Northland provided a rule-of-thumb for when solar becomes economically compelling without tax incentives: when retail power costs reach between $0.22 and $0.26 per kilowatt-hour. By comparison, the current US average electricity price stands at 18.9 cents per kilowatt-hour, below that range.

The firm identified specific US jurisdictions with retail prices already above those thresholds. States and districts where electricity costs exceed $0.26 per kilowatt-hour include California, Connecticut, Hawaii, New York, Massachusetts, Rhode Island and the District of Columbia. States with retail rates above $0.22 per kilowatt-hour include Alaska, New Hampshire, Maryland, Michigan and Vermont.

In Europe the recent extreme heat has strained grids and driven wholesale prices sharply higher. Northland pointed to an instance in the UK where system operators paid $1.82 per kilowatt-hour to import electricity - roughly 15 times typical day-ahead levels. In Germany, peak prices reached $0.64 per kilowatt-hour last week, about 15 times higher than a year earlier.

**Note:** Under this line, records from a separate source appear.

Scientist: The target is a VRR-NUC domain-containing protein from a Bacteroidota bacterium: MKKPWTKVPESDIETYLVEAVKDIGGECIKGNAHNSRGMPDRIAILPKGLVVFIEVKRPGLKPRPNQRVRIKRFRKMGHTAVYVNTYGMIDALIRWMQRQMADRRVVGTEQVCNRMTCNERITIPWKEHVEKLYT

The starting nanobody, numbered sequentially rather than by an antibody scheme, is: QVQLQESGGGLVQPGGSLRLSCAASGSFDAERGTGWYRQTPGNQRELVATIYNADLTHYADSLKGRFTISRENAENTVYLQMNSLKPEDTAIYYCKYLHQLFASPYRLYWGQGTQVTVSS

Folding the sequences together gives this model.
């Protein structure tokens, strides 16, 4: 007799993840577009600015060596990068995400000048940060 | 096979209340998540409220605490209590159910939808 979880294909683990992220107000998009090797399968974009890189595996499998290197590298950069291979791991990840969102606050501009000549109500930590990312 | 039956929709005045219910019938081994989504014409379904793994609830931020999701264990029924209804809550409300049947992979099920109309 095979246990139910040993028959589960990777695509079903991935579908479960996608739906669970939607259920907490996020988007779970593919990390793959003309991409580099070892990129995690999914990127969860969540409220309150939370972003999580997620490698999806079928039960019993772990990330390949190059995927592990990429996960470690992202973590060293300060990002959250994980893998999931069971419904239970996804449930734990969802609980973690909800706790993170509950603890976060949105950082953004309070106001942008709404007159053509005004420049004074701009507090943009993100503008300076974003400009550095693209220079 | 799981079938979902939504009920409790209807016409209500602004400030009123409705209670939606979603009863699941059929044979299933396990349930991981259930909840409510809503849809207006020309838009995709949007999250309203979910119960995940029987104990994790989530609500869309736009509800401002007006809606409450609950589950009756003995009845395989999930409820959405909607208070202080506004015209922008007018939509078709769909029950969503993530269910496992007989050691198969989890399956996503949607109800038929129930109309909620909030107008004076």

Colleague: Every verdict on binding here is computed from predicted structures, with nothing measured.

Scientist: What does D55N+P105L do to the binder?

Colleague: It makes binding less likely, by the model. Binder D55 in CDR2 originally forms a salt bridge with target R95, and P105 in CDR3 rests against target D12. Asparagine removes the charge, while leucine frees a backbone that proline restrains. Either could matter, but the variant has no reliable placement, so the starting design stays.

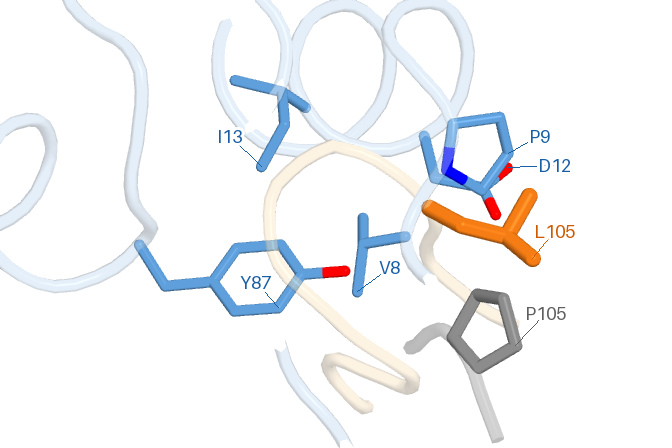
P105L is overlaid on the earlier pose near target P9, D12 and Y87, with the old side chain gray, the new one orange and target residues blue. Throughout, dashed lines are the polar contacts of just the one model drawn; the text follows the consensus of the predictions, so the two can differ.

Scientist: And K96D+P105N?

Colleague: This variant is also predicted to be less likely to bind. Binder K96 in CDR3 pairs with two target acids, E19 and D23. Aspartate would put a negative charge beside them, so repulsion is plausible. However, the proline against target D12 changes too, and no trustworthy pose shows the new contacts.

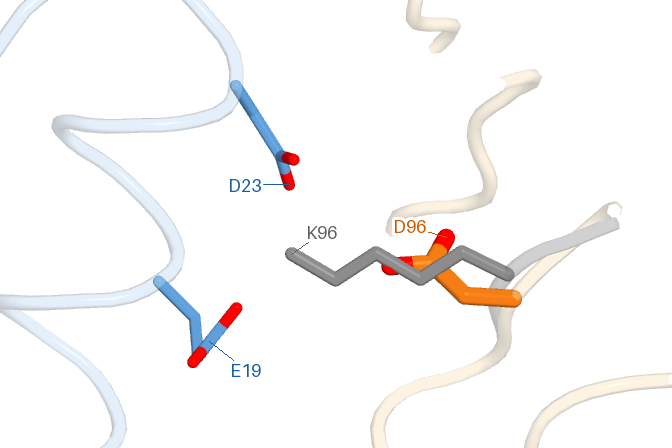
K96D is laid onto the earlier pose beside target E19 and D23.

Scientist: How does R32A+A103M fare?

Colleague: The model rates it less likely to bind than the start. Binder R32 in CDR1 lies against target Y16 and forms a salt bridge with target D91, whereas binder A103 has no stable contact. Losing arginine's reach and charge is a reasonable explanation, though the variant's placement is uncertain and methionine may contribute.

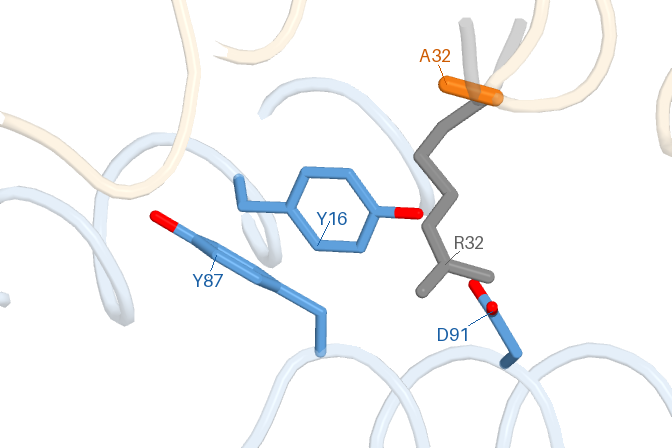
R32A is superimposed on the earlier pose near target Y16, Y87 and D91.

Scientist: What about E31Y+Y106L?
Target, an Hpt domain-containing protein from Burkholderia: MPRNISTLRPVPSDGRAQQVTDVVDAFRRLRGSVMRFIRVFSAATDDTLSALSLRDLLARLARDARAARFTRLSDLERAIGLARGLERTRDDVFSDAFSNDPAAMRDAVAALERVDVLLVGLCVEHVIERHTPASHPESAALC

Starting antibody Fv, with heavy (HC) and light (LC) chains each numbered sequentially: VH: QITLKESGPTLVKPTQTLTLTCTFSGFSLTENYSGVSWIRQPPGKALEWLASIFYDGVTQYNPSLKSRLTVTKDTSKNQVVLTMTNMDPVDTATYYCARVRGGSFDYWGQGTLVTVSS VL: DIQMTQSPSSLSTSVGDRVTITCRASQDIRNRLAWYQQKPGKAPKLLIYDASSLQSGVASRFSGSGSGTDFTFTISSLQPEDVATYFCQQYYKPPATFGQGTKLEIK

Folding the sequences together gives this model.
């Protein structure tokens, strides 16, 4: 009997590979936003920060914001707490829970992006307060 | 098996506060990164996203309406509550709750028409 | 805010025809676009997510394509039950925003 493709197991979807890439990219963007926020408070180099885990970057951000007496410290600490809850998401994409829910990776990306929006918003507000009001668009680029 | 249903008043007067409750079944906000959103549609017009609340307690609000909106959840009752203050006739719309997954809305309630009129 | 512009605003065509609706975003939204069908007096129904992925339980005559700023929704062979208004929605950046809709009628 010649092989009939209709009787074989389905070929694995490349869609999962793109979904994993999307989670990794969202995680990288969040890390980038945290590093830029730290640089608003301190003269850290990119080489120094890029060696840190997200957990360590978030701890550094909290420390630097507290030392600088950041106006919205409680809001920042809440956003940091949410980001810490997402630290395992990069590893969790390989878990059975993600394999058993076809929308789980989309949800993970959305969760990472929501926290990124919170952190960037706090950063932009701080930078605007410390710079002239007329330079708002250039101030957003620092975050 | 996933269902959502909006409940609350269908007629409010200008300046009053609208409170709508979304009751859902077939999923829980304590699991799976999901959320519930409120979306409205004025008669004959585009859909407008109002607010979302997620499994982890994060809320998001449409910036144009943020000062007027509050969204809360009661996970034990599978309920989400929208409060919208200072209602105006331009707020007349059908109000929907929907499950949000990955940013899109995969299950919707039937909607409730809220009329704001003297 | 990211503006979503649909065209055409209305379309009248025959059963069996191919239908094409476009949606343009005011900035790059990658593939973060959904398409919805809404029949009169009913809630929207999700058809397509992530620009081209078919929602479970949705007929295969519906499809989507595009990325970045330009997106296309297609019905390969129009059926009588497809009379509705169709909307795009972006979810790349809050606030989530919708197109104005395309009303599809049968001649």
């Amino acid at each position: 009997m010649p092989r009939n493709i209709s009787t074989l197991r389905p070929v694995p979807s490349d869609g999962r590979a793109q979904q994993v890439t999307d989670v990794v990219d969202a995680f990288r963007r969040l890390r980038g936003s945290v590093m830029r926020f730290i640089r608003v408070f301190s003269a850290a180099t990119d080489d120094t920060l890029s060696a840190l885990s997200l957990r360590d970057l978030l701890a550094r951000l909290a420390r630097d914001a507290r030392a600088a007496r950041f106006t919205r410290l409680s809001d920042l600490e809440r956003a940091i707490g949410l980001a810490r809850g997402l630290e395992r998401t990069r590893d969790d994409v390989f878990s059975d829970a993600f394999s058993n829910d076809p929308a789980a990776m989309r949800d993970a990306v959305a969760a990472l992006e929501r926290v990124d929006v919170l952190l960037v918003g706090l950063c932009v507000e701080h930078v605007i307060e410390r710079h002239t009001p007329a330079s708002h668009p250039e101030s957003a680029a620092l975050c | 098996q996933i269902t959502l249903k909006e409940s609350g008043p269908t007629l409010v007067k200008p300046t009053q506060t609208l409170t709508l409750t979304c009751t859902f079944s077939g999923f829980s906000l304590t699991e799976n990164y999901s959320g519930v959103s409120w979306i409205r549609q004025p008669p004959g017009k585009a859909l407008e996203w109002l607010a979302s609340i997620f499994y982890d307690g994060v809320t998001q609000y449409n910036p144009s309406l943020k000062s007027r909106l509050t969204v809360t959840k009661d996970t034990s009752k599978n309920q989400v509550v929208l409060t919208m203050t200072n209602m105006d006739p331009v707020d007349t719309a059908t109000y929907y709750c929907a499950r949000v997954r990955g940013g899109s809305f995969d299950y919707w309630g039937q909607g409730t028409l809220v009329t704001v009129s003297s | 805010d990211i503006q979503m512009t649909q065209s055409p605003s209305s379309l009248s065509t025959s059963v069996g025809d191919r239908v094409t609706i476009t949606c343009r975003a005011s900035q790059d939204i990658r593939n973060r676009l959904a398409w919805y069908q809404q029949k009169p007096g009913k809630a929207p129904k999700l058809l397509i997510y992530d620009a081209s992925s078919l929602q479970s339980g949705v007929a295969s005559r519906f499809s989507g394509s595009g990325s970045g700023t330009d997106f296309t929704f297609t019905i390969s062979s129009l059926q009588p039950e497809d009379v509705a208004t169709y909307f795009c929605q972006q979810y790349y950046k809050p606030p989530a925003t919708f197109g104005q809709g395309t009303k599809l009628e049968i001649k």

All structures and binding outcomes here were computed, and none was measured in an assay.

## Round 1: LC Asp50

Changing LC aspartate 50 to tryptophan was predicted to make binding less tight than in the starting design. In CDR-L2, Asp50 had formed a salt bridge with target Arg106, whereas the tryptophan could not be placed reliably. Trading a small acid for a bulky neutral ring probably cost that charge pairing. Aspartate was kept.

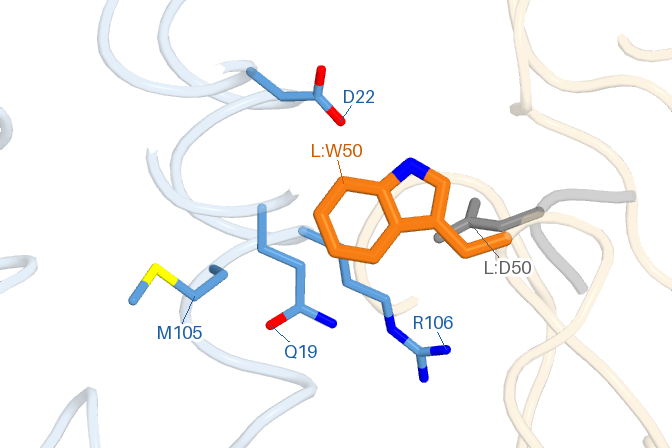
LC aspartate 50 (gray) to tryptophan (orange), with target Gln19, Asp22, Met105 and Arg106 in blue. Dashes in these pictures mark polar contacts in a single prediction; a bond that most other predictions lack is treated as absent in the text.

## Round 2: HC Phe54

As a result of these combined factors - weather-related generation constraints, rising fuel costs and structural load growth - Northland expects an acceleration in demand for solar panels and battery storage solutions across affected markets this summer.

Risks

  • Weather and generation constraints - Continued heat and elevated water temperatures can force reductions at thermal and nuclear plants, straining supply and raising wholesale prices, which affect utilities and grid operators.
  • Fossil fuel price volatility - Higher natural gas prices, cited as driven by the war in Iran, are increasing electricity costs in Europe and could influence short-term market dynamics for both conventional and renewable generation.
  • Regional variance in retail power economics - While some states already exceed the $0.22 to $0.26 per kilowatt-hour range where solar becomes attractive without incentives, the US average (18.9 cents per kilowatt-hour) remains below that band, creating uneven adoption across states and impacting solar project deployment prospects.